This is in fact possible to do in a postprocessing step. We iterate through the sequential moves, tracking whether the scratch register is in use (has been written). When we see a stack-to-stack move: (i) if the scratch register is not in use, generate a stack-to-scratch move and scratch-to-stack move; otherwise, (ii) if the scratch register is in use, allocate an "extra spillslot" if one has not already been allocated, move the scratch reg to that, do the above stack-to-scratch / scratch-to-stack sequence, then reload the scratch reg from the extra spillslot.
As a final step before returning the vector of program edits to the client, we perform one optimization: redundant-spill/load elimination.
To understand the need for this, consider what will occur when a vreg is (i) defined once, (ii) used many times, and (iii) spilled multiple times between some of the uses: with the design described above, we will move the value from the preg to the stack after every segment of uses, and then reload it when the next use occurs. However, only the first spill is actually needed; as we noted above, we allocate spillslots so that the slot that corresponded to the vreg at the first spill will always be reserved for that vreg as long as it is live. If no other defs or mods occur, the value in the slot can be reloaded, and need not be written back every time.
This inefficiency is a result of our invariant that a vreg lives in exactly one place at a time, and these locations are joined by moves. This is a simple and effective design to use for most of the allocation pipeline, but falls flat here. It is especially inefficient when the unnecessary spill occurs in an inner loop. (E.g.: value defined at top of function is spilled, then used once in the middle of an inner loop body.)
The opposite case can also sometimes occur, though it is rarer: a value is loaded into a register, spilled, and then reloaded into the same register. This can happen when hinting is successful at getting several segments of a vreg to use the same preg, but splitting has trimmed part of the liverange between uses and put it in the spill bundle, and the spill bundle did not get a reg.

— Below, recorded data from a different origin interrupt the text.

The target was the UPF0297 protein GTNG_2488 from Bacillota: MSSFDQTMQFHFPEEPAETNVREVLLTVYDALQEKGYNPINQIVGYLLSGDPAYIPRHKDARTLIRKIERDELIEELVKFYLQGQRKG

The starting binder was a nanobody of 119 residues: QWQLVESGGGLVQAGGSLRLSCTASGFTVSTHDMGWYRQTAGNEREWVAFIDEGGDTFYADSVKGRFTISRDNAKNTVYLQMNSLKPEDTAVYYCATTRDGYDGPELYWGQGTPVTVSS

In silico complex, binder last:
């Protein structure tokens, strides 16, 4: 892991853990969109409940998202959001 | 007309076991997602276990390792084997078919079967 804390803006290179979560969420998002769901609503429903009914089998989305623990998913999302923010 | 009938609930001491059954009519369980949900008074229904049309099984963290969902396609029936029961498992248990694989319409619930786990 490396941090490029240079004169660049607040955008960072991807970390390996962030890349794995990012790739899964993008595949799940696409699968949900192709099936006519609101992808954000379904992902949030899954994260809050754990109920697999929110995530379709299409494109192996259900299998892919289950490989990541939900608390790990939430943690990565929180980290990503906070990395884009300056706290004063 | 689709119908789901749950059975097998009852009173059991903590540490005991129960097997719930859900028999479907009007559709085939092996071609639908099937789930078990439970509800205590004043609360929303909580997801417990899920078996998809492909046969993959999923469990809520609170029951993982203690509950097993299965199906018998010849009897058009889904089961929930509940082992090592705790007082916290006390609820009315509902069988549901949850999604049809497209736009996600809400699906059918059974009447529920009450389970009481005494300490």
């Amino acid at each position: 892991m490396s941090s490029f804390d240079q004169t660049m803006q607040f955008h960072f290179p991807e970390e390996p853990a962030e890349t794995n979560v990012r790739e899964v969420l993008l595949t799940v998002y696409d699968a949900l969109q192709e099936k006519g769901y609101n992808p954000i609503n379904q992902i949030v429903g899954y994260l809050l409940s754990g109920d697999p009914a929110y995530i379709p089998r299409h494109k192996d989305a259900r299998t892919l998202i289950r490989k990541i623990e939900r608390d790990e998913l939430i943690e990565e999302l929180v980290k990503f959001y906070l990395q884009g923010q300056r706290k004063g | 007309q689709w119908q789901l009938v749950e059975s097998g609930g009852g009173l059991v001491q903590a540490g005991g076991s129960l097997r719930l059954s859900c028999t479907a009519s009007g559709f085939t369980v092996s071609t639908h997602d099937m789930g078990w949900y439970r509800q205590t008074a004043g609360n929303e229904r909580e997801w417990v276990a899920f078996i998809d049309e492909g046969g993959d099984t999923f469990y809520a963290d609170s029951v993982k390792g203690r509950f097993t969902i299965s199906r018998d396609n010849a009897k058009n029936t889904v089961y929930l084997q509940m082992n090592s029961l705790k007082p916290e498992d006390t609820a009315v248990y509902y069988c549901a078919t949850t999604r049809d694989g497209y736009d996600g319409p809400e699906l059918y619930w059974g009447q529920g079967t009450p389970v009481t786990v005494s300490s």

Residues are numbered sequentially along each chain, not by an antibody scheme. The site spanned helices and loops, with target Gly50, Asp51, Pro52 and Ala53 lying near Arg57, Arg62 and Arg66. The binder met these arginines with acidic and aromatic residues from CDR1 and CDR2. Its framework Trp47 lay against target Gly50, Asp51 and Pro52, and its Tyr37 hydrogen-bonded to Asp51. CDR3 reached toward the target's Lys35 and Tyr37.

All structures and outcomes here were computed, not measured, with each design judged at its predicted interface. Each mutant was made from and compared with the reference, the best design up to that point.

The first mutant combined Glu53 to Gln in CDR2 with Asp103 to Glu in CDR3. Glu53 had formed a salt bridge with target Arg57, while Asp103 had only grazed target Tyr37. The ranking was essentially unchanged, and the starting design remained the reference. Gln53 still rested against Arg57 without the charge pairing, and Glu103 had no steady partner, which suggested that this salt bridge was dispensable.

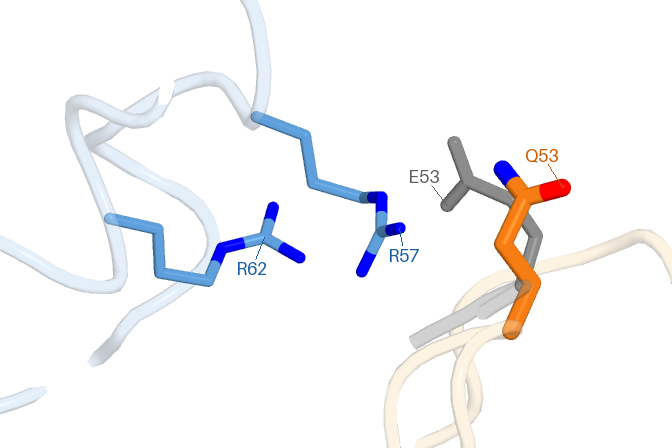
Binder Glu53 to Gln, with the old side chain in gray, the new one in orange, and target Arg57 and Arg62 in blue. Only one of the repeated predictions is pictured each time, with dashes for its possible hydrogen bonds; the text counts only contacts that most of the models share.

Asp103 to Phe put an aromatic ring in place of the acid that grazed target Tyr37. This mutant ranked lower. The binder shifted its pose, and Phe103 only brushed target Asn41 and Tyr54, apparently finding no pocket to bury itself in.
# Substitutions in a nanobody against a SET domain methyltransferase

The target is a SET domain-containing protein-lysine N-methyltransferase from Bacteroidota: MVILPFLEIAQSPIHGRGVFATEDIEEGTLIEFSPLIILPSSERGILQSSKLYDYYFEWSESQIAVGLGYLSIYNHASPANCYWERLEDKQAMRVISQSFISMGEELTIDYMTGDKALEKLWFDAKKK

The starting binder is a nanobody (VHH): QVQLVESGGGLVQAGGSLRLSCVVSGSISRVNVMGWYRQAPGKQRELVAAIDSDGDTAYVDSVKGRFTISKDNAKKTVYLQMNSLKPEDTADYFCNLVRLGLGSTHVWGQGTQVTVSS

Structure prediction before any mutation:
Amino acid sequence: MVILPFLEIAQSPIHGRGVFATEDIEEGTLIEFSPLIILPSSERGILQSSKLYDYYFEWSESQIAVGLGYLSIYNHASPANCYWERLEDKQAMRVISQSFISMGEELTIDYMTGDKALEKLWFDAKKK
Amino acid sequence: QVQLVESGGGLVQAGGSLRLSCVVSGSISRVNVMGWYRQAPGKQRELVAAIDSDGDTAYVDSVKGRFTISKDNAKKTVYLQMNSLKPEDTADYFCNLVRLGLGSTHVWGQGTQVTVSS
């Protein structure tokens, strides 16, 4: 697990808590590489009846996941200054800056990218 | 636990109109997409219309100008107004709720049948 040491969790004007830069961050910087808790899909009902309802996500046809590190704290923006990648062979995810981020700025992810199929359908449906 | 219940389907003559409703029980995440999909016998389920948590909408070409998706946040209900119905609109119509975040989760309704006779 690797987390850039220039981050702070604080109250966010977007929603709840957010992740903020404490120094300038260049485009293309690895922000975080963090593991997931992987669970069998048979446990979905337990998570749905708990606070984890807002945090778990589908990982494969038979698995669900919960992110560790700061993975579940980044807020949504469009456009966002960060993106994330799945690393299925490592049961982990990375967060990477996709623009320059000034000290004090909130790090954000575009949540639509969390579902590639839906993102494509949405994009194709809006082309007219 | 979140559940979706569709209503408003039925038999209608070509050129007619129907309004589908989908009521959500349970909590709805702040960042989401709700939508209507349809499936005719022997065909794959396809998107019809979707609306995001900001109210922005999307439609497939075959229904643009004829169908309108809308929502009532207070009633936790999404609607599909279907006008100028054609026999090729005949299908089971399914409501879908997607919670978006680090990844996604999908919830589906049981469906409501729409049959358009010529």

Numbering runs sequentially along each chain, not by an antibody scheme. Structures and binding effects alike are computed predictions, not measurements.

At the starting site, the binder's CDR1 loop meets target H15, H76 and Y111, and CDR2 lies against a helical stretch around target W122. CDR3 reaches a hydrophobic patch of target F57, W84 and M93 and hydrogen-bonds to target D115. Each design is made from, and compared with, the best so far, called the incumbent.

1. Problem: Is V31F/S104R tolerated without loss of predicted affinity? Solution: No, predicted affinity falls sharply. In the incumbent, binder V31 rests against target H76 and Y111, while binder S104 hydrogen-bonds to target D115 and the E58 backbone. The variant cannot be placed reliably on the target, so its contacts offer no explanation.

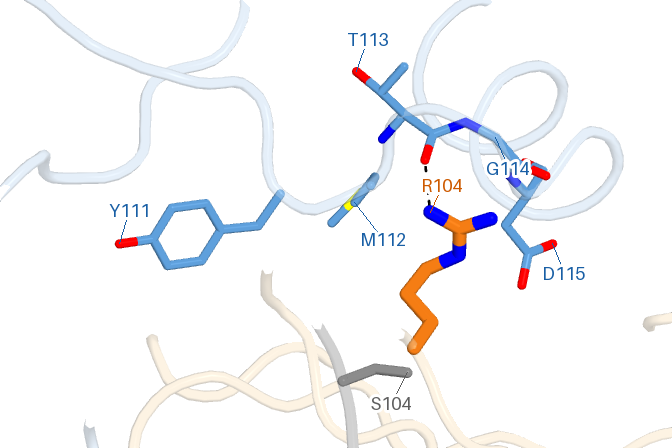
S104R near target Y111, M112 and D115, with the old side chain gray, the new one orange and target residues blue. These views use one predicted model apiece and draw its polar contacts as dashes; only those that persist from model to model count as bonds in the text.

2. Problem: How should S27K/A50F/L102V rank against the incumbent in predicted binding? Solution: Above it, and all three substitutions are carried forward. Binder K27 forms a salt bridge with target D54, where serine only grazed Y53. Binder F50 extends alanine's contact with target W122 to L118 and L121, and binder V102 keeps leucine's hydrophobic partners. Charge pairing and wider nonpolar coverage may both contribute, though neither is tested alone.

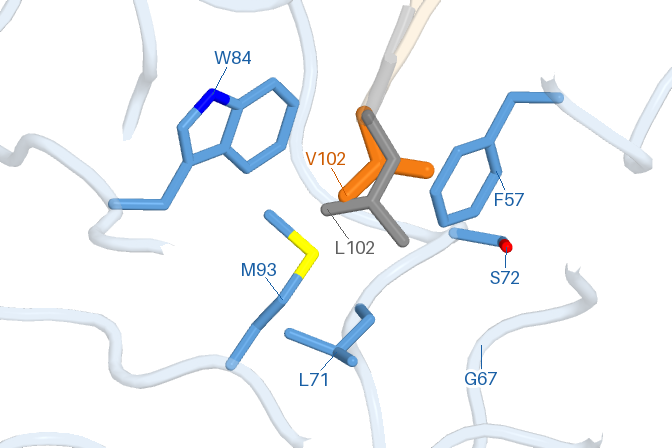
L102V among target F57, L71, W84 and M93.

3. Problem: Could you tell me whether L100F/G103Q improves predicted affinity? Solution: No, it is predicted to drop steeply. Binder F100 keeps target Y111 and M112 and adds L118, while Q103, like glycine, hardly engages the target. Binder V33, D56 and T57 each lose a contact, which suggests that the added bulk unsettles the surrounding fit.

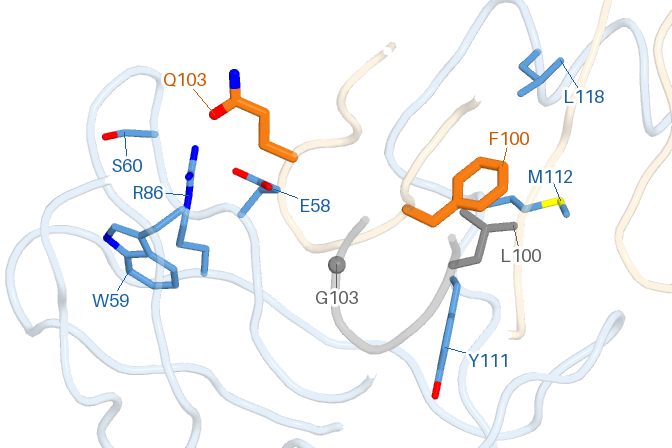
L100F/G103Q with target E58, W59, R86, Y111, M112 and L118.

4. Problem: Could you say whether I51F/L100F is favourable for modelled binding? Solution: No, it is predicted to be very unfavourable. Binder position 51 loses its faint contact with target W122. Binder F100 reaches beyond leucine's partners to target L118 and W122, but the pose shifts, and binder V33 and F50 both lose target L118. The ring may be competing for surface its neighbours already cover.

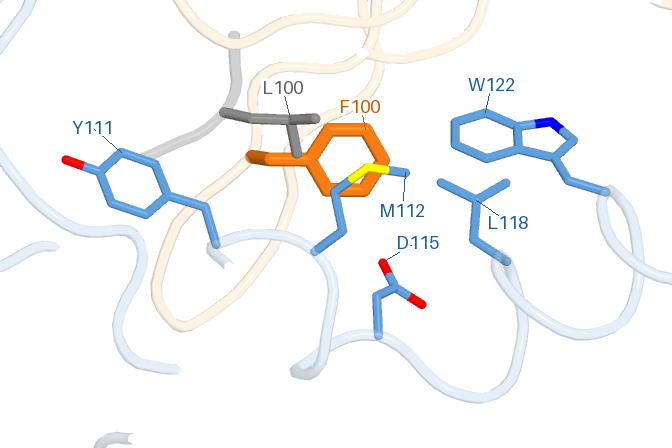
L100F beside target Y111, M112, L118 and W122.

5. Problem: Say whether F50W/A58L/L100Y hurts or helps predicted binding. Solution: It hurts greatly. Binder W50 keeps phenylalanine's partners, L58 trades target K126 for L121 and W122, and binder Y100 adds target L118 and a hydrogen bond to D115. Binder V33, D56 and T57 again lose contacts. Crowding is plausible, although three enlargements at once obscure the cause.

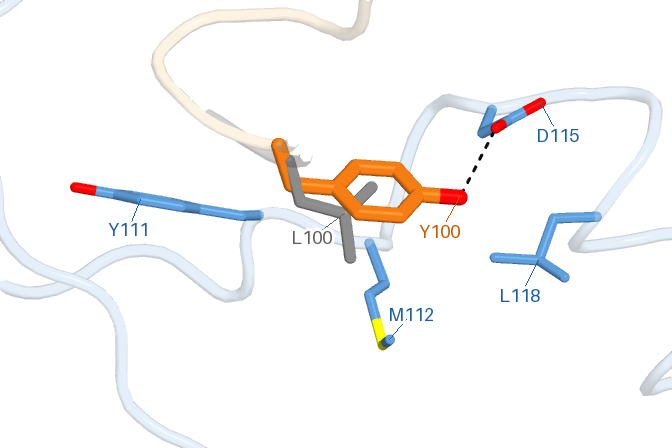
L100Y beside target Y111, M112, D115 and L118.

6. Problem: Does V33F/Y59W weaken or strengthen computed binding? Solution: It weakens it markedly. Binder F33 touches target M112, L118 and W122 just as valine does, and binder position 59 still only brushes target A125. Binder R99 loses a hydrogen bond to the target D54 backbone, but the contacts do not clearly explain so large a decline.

In order to resolve this inefficiency, we implement a general redundant-spill/load elimination pass (an even more general solution would be a full redundant-move elimination pass, but we focus on moves that are spills/loads to contain the complexity for now). This pass tracks, for every allocation (reg or spillslot), whether it is a copy of another allocation. This state is invalidated whenever either that allocation or the allocation of which it is a copy is overwritten. When we see a move instruction, if the destination is already a copy of the source, we elide the move. (There are some additional complexities to preserve checker metadata which we do not describe here.)
Note that this could, in principle, be done as a fixpoint analysis over the CFG; it must be, if we try to preserve state across blocks. This is because a location is only a copy of another if that is true on every incoming edge. However, to avoid the cost and complexity of doing such an analysis, we instead take the much simpler approach of doing only an intra-block analysis. This turns out to be sufficient to remove most redundant moves, especially in the common case of a single use of an otherwise-spilled value.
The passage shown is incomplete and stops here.